A colunista Mariliz Pereira Jorge, da Folha de S.Paulo, foi bloqueada no Twitter por Abraham Weintraub, o ministro da Educação, e por Marcelo Bretas, juiz da Lava-Jato. Fez observações em relação a tuítes deles de que eles não gostaram. Mariliz levou o assunto à sua coluna em vídeo do canal MyNews, eu compartilhei essa coluna — e, a partir daí, caímos numa discussão sem fim na internet a respeito do uso de blocks por pessoas públicas.

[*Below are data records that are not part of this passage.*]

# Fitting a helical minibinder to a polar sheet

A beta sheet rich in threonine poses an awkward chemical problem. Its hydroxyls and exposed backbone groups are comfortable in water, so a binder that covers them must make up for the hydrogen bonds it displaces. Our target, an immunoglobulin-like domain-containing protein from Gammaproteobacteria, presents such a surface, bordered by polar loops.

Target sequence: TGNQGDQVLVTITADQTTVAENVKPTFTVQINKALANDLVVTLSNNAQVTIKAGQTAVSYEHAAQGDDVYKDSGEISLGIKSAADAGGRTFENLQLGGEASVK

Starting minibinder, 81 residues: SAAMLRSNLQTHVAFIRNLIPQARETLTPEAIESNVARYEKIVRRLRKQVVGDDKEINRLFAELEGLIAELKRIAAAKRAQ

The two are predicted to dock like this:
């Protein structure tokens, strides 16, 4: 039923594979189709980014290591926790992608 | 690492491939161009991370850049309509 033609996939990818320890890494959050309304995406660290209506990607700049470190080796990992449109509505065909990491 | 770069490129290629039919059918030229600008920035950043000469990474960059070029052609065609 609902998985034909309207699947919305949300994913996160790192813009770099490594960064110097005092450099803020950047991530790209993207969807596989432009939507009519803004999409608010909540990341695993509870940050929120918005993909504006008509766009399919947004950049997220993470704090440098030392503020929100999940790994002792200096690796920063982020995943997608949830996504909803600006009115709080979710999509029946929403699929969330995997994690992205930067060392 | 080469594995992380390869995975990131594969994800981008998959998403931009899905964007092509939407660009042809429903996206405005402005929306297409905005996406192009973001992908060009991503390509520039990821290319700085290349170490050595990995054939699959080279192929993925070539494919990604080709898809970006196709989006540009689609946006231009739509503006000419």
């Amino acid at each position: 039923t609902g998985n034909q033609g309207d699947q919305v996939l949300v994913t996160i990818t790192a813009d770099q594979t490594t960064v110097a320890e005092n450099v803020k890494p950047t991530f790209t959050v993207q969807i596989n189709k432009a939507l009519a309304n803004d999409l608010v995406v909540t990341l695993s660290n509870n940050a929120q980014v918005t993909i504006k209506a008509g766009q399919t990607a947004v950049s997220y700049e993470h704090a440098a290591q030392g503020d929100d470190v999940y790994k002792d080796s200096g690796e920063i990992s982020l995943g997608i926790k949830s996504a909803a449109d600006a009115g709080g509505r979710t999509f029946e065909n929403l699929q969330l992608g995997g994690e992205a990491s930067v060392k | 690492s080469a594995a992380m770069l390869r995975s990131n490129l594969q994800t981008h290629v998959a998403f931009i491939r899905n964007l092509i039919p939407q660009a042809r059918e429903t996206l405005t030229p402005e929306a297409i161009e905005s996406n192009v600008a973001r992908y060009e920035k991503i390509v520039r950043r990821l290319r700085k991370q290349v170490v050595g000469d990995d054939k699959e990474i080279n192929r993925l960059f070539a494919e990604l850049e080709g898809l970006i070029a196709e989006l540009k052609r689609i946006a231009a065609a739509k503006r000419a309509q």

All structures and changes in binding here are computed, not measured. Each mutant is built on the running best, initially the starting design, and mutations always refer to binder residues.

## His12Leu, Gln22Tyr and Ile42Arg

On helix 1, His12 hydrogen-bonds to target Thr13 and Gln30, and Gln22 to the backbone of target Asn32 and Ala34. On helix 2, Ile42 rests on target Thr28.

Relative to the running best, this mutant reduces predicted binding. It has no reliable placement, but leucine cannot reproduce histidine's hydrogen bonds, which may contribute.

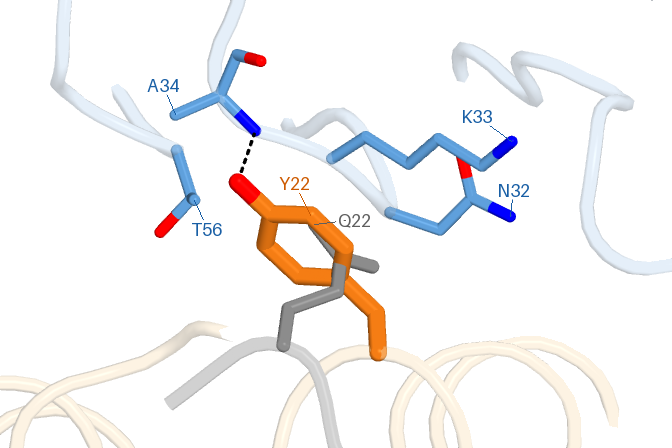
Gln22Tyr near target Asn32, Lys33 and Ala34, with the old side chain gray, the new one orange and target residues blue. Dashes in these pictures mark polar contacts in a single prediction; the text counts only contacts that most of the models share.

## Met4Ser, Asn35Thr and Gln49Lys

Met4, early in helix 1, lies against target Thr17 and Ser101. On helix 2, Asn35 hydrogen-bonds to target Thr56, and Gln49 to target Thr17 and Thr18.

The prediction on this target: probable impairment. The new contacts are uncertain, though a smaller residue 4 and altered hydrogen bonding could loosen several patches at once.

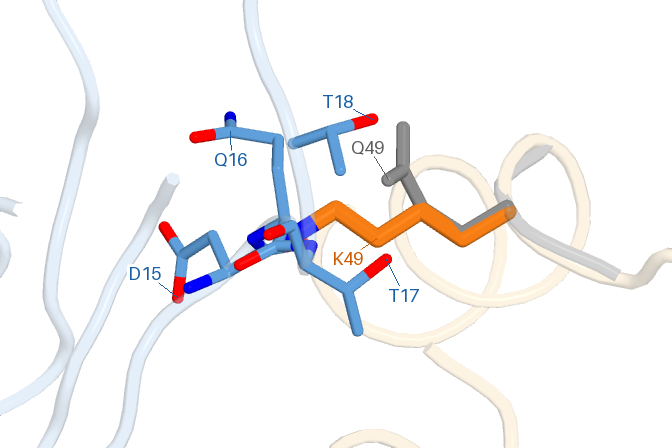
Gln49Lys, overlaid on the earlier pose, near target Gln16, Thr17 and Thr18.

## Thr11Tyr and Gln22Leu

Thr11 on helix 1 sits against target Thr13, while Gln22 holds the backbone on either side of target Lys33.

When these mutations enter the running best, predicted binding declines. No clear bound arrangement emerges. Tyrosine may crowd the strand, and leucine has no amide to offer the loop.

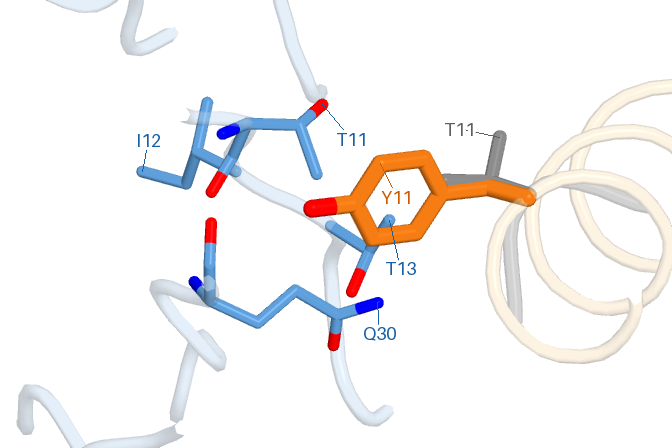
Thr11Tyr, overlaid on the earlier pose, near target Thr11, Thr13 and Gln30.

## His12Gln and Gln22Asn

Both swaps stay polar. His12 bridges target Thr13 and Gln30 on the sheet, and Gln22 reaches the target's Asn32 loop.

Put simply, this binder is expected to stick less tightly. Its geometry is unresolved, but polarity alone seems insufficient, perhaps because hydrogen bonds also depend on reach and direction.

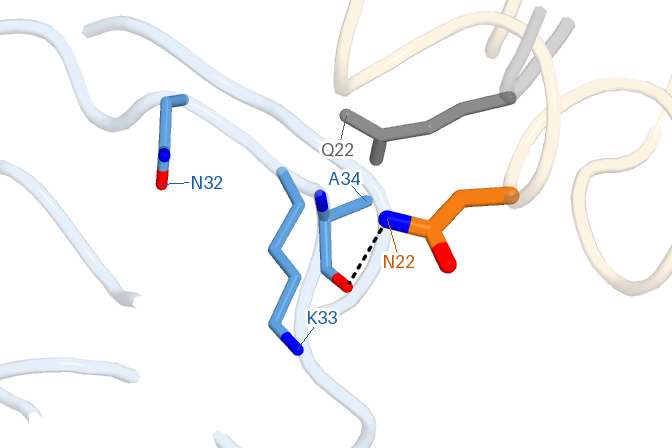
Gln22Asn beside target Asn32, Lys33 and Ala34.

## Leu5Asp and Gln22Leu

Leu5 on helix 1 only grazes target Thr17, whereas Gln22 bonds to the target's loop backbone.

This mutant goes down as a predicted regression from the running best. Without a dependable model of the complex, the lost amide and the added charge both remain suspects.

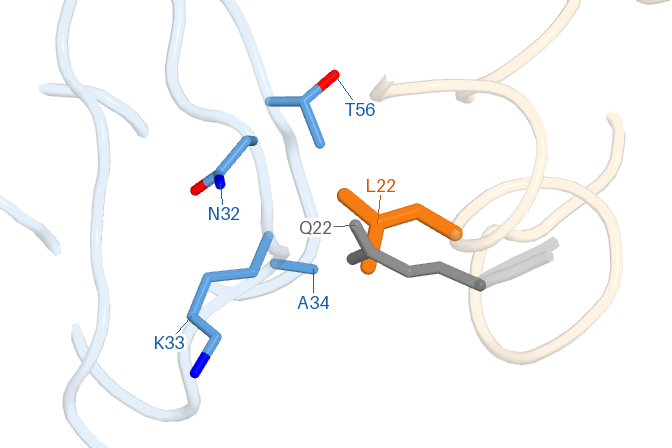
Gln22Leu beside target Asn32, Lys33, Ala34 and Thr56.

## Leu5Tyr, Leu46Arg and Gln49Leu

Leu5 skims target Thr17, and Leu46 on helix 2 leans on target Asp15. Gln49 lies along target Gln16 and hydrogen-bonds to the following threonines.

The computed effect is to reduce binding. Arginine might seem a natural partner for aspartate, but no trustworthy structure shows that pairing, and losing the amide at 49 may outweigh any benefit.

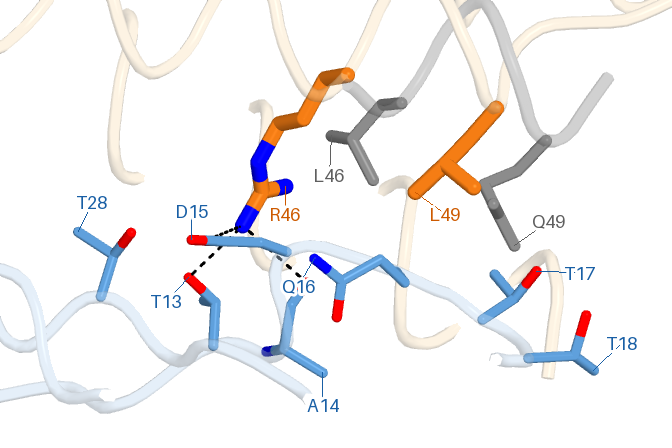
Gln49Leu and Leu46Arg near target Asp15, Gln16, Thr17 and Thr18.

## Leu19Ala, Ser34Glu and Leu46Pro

A eleição de Donald Trump deslocou de vez o espaço da discussão política para as redes sociais. Ele não foi o primeiro político a manter contato com o eleitorado através do Twitter — Barack Obama já fazia uso intenso da plataforma durante a sua primeira eleição, em 2008 — mas foi o primeiro presidente a usar uma rede social como ferramenta de governo, e o seu estilo tosco fez escola.

Essa ligação direta com o público, sem passar pelos canais tradicionais de divulgação, levanta, porém, uma questão importante: onde ficam as fronteiras entre público e privado? Mais: essas fronteiras podem sequer existir quando o que está em pauta é o debate político, que diz respeito a todos os cidadãos? Contas pessoais de políticos muitas vezes são mais importantes para compreender o que está acontecendo do que as contas oficiais do governo.

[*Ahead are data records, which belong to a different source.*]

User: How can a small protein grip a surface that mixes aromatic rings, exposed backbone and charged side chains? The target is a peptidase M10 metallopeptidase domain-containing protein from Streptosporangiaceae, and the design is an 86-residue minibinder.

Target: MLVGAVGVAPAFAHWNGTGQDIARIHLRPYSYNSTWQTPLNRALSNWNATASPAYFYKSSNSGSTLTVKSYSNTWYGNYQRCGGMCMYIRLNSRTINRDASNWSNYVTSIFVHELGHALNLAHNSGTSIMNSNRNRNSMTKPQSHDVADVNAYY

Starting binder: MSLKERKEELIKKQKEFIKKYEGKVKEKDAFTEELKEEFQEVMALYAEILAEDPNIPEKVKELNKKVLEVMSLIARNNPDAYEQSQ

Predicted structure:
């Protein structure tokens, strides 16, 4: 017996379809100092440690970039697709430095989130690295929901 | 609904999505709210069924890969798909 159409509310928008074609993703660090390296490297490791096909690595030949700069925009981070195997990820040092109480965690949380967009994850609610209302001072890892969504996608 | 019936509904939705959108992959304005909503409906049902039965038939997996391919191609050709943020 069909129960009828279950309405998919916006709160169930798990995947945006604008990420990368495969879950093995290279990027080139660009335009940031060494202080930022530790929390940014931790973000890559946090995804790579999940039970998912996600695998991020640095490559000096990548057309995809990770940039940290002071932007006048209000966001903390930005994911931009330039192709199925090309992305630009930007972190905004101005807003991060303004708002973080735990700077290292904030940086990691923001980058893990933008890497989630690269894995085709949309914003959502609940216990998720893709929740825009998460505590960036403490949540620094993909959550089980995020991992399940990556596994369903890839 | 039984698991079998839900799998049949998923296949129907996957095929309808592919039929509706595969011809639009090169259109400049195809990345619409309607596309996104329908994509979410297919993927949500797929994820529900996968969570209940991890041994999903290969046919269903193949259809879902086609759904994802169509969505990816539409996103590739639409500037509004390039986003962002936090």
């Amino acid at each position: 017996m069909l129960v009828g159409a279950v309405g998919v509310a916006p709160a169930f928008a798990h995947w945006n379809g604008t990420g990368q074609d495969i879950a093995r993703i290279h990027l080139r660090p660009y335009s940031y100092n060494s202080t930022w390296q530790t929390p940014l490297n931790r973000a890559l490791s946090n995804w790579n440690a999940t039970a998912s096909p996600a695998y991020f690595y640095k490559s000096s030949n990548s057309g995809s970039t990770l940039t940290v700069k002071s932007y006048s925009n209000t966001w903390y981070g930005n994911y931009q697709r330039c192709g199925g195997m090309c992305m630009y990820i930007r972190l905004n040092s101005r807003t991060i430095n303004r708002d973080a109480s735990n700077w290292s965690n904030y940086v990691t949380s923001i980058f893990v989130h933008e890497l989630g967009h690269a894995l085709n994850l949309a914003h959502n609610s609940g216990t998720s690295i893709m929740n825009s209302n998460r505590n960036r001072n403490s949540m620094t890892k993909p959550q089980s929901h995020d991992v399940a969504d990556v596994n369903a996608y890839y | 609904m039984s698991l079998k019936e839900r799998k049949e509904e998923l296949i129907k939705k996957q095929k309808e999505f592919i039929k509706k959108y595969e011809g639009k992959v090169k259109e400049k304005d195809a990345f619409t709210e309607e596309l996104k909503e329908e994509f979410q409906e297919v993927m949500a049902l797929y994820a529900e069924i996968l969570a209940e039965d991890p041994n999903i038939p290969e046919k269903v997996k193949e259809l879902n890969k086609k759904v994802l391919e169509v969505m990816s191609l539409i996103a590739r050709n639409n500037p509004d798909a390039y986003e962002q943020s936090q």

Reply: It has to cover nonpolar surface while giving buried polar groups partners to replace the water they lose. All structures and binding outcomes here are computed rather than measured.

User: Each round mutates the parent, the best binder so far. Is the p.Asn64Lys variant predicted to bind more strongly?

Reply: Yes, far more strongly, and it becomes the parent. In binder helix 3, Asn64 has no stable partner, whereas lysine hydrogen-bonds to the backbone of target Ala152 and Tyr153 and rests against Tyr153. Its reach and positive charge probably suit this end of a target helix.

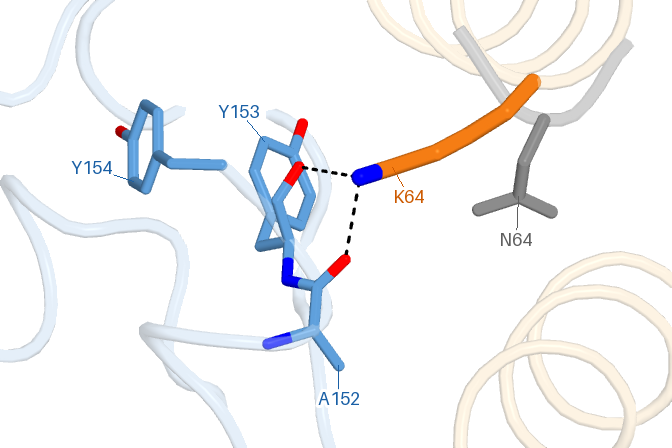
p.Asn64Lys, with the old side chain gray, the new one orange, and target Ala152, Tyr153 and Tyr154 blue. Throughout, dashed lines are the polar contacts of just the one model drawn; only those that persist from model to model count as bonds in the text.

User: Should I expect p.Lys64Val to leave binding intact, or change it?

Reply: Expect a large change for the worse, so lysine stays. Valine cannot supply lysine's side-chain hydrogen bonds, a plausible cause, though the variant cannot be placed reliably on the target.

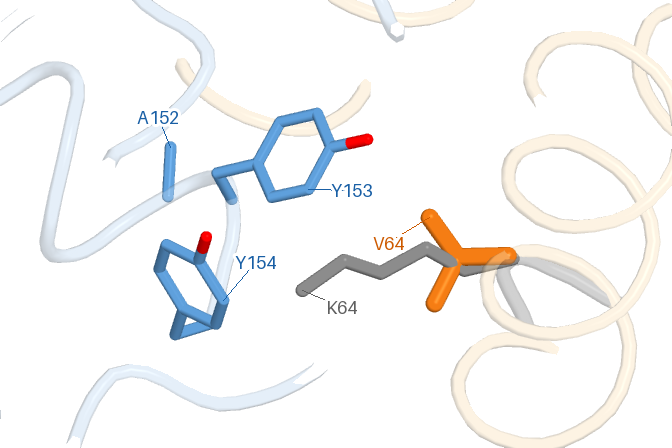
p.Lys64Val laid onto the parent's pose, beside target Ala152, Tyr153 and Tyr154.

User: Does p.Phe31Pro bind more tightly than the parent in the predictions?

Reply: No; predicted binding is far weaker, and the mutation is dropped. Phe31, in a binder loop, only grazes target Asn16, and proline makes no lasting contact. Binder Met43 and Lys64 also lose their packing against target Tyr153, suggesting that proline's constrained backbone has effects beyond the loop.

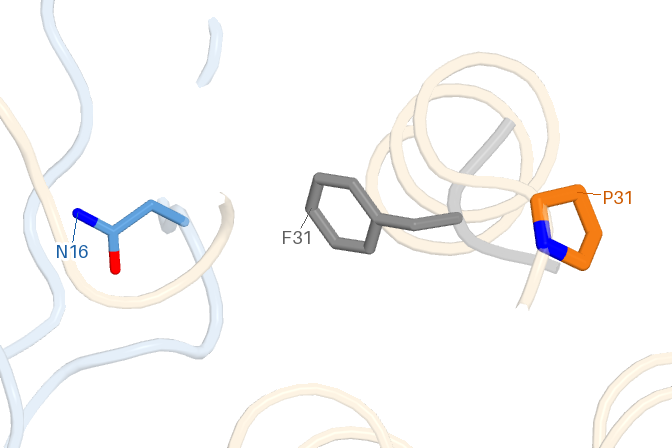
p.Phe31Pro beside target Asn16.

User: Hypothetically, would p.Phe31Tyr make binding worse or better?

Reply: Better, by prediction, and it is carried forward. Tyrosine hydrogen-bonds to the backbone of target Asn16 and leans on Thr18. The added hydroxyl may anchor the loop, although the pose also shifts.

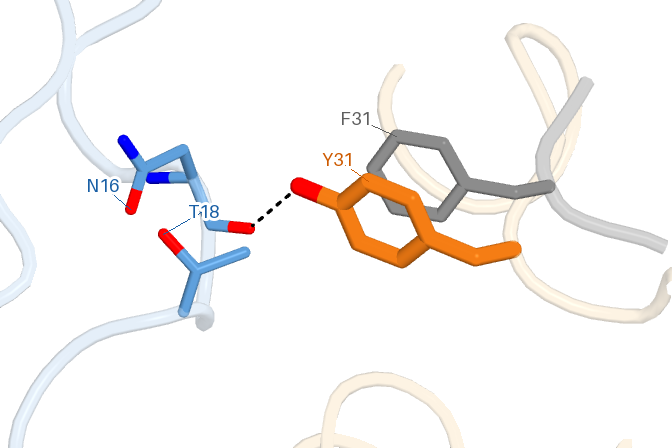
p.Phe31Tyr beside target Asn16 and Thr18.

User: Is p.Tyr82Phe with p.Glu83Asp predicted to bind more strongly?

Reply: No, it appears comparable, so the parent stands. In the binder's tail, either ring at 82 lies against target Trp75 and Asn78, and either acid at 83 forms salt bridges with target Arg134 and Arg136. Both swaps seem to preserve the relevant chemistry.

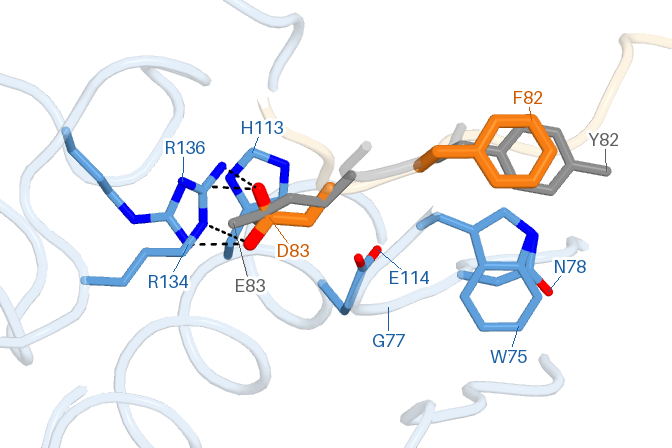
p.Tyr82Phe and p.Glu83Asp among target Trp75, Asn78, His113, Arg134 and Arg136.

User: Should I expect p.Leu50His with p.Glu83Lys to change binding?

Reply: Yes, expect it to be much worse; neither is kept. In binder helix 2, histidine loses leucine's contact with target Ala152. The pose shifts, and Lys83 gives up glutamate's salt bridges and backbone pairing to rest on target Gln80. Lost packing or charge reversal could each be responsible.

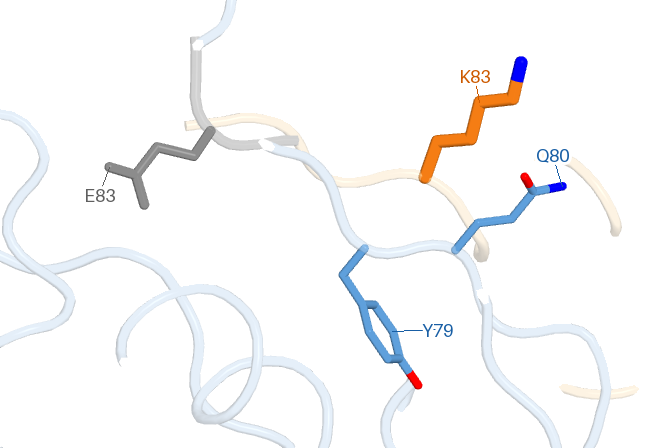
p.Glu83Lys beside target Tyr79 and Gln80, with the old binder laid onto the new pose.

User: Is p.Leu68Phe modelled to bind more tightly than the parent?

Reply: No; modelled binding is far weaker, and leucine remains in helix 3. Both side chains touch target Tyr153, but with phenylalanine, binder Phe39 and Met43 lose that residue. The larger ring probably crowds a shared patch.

U.S. President Donald Trump looks on during a meeting with Brazilian President Jair Bolsonaro in Oval Office of the White House in Washington, U.S., March 19, 2019. REUTERS/Kevin Lamarque

A Justiça norte-americana proibiu Donald Trump de bloquear 

Nos Estados Unidos, essa questão já passou em julgado. Donald Trump foi proibido por um juiz de bloquear qualquer cidadão no Twitter, e a mesma coisa tem acontecido, rotineiramente, com outros políticos pouco afeitos ao diálogo.

Aqui, um grupo de 111 advogadas protocolou um mandado de segurança contra o ministro Weintraub, exigindo que ele desbloqueie a professora Debora Diniz no Twitter — pois é, a Mariliz não foi a única. A professora também teve a ousadia de contestá-lo quando ele se manifestou a respeito do transporte de drogas no avião presidencial.

“Meu Twitter minhas regras!”, tuitou o ministro em resposta. “Fui informado que há uma comunistinha querendo que eu a desbloqueie. Regras para ter acesso: não pode ser comunistinha e chato ao mesmo tempo (tenho que dar risada quando ler). Mantive o Cocada, o Dragão, a Tiburi e tantos outros… Estou sendo radical?”

Não, o ministro não está sendo radical. A palavra é outra. Ele está sendo antidemocrático, e está provando que ainda não entendeu a complexidade do seu cargo. Ele não pode estabelecer regras para determinar quem tem o direito de ler o que ele escreve num espaço público.

Vale lembrar que a confusão entre público e privado não se dá por engano dos cidadãos; ela começa quando autoridades transformam as suas plataformas virtuais em espaço de debate. O Twitter do ministro seria privado se ele não o utilizasse para fazer pronunciamentos políticos.

Vale lembrar também que o nome que se dá à proibição de manifestações críticas por autoridades é censura.

Em suma, todo cidadão tem o direito de se manifestar em relação ao trabalho do governo, que não só é pago com o seu dinheiro, como afeta diretamente a sua vida. Se um político não está disposto a ouvir críticas, ou se só está disposto a ouvir aquelas críticas que o fazem rir, é melhor que saia das redes sociais — e, de preferência, do governo.